(Items from a dataset)
=== Section Start ===
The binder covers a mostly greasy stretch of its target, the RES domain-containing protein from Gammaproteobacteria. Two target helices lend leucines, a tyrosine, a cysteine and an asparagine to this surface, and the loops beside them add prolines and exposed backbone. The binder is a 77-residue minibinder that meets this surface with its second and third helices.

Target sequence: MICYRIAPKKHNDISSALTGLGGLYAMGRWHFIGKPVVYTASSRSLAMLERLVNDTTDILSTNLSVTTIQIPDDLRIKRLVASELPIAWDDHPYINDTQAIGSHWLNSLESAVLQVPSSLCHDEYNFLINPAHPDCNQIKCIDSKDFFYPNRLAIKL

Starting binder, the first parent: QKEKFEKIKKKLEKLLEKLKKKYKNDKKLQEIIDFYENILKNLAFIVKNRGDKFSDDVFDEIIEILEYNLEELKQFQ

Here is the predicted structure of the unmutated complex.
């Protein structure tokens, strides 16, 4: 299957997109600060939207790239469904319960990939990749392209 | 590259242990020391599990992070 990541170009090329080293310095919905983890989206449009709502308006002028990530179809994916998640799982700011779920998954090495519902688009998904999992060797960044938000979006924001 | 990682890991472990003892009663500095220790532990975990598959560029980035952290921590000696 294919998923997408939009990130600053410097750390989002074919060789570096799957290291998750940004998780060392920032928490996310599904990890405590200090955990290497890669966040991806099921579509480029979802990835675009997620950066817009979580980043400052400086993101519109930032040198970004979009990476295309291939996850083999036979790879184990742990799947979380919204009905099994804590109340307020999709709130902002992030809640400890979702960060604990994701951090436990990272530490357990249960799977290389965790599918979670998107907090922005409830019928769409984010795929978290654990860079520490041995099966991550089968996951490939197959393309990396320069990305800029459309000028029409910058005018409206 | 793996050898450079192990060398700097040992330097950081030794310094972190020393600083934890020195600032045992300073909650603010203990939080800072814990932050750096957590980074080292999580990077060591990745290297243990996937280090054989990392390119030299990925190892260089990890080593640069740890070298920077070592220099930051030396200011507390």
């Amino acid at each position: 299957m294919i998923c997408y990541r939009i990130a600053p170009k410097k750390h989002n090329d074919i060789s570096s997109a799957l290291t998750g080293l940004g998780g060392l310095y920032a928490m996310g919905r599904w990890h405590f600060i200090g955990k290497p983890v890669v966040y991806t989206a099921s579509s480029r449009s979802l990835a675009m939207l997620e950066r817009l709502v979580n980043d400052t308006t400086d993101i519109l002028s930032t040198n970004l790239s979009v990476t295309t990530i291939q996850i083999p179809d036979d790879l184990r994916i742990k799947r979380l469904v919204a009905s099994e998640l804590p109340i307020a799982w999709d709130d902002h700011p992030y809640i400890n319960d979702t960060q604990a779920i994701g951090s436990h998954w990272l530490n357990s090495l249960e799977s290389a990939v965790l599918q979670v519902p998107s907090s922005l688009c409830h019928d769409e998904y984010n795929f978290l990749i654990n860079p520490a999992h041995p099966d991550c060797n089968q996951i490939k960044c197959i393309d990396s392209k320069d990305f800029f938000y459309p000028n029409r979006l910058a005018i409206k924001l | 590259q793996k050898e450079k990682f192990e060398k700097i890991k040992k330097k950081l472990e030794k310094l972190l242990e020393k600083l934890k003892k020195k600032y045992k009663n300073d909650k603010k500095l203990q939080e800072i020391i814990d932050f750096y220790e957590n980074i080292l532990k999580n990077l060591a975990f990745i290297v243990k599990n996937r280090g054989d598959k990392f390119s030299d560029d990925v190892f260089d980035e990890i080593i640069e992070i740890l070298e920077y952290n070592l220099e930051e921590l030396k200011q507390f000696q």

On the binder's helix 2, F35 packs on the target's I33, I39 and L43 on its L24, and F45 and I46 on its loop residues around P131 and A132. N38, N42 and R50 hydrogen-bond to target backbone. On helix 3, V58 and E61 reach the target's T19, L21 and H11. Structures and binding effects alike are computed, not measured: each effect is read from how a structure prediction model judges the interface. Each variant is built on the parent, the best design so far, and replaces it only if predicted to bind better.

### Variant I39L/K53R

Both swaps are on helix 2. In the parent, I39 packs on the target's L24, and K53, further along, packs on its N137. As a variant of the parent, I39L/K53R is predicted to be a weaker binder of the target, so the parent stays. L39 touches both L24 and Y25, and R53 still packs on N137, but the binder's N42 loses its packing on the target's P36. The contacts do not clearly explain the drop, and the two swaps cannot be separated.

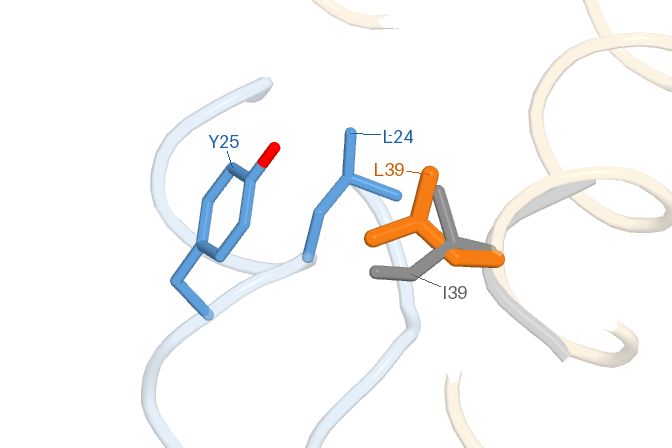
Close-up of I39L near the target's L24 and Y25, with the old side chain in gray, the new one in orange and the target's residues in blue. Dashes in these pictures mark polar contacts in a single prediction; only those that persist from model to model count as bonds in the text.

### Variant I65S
=== Section End ===
» **What the task requires**
Please repeat every record exactly as it stands, leaving out any pictures.

» **Solution to the problem**
The binder covers a mostly greasy stretch of its target, the RES domain-containing protein from Gammaproteobacteria. Two target helices lend leucines, a tyrosine, a cysteine and an asparagine to this surface, and the loops beside them add prolines and exposed backbone. The binder is a 77-residue minibinder that meets this surface with its second and third helices.

Target sequence: MICYRIAPKKHNDISSALTGLGGLYAMGRWHFIGKPVVYTASSRSLAMLERLVNDTTDILSTNLSVTTIQIPDDLRIKRLVASELPIAWDDHPYINDTQAIGSHWLNSLESAVLQVPSSLCHDEYNFLINPAHPDCNQIKCIDSKDFFYPNRLAIKL

Starting binder, the first parent: QKEKFEKIKKKLEKLLEKLKKKYKNDKKLQEIIDFYENILKNLAFIVKNRGDKFSDDVFDEIIEILEYNLEELKQFQ

Here is the predicted structure of the unmutated complex.
């Protein structure tokens, strides 16, 4: 299957997109600060939207790239469904319960990939990749392209 | 590259242990020391599990992070 990541170009090329080293310095919905983890989206449009709502308006002028990530179809994916998640799982700011779920998954090495519902688009998904999992060797960044938000979006924001 | 990682890991472990003892009663500095220790532990975990598959560029980035952290921590000696 294919998923997408939009990130600053410097750390989002074919060789570096799957290291998750940004998780060392920032928490996310599904990890405590200090955990290497890669966040991806099921579509480029979802990835675009997620950066817009979580980043400052400086993101519109930032040198970004979009990476295309291939996850083999036979790879184990742990799947979380919204009905099994804590109340307020999709709130902002992030809640400890979702960060604990994701951090436990990272530490357990249960799977290389965790599918979670998107907090922005409830019928769409984010795929978290654990860079520490041995099966991550089968996951490939197959393309990396320069990305800029459309000028029409910058005018409206 | 793996050898450079192990060398700097040992330097950081030794310094972190020393600083934890020195600032045992300073909650603010203990939080800072814990932050750096957590980074080292999580990077060591990745290297243990996937280090054989990392390119030299990925190892260089990890080593640069740890070298920077070592220099930051030396200011507390």
């Amino acid at each position: 299957m294919i998923c997408y990541r939009i990130a600053p170009k410097k750390h989002n090329d074919i060789s570096s997109a799957l290291t998750g080293l940004g998780g060392l310095y920032a928490m996310g919905r599904w990890h405590f600060i200090g955990k290497p983890v890669v966040y991806t989206a099921s579509s480029r449009s979802l990835a675009m939207l997620e950066r817009l709502v979580n980043d400052t308006t400086d993101i519109l002028s930032t040198n970004l790239s979009v990476t295309t990530i291939q996850i083999p179809d036979d790879l184990r994916i742990k799947r979380l469904v919204a009905s099994e998640l804590p109340i307020a799982w999709d709130d902002h700011p992030y809640i400890n319960d979702t960060q604990a779920i994701g951090s436990h998954w990272l530490n357990s090495l249960e799977s290389a990939v965790l599918q979670v519902p998107s907090s922005l688009c409830h019928d769409e998904y984010n795929f978290l990749i654990n860079p520490a999992h041995p099966d991550c060797n089968q996951i490939k960044c197959i393309d990396s392209k320069d990305f800029f938000y459309p000028n029409r979006l910058a005018i409206k924001l | 590259q793996k050898e450079k990682f192990e060398k700097i890991k040992k330097k950081l472990e030794k310094l972190l242990e020393k600083l934890k003892k020195k600032y045992k009663n300073d909650k603010k500095l203990q939080e800072i020391i814990d932050f750096y220790e957590n980074i080292l532990k999580n990077l060591a975990f990745i290297v243990k599990n996937r280090g054989d598959k990392f390119s030299d560029d990925v190892f260089d980035e990890i080593i640069e992070i740890l070298e920077y952290n070592l220099e930051e921590l030396k200011q507390f000696q």

On the binder's helix 2, F35 packs on the target's I33, I39 and L43 on its L24, and F45 and I46 on its loop residues around P131 and A132. N38, N42 and R50 hydrogen-bond to target backbone. On helix 3, V58 and E61 reach the target's T19, L21 and H11. Structures and binding effects alike are computed, not measured: each effect is read from how a structure prediction model judges the interface. Each variant is built on the parent, the best design so far, and replaces it only if predicted to bind better.

### Variant I39L/K53R

Both swaps are on helix 2. In the parent, I39 packs on the target's L24, and K53, further along, packs on its N137. As a variant of the parent, I39L/K53R is predicted to be a weaker binder of the target, so the parent stays. L39 touches both L24 and Y25, and R53 still packs on N137, but the binder's N42 loses its packing on the target's P36. The contacts do not clearly explain the drop, and the two swaps cannot be separated.

Close-up of I39L near the target's L24 and Y25, with the old side chain in gray, the new one in orange and the target's residues in blue. Dashes in these pictures mark polar contacts in a single prediction; only those that persist from model to model count as bonds in the text.

### Variant I65S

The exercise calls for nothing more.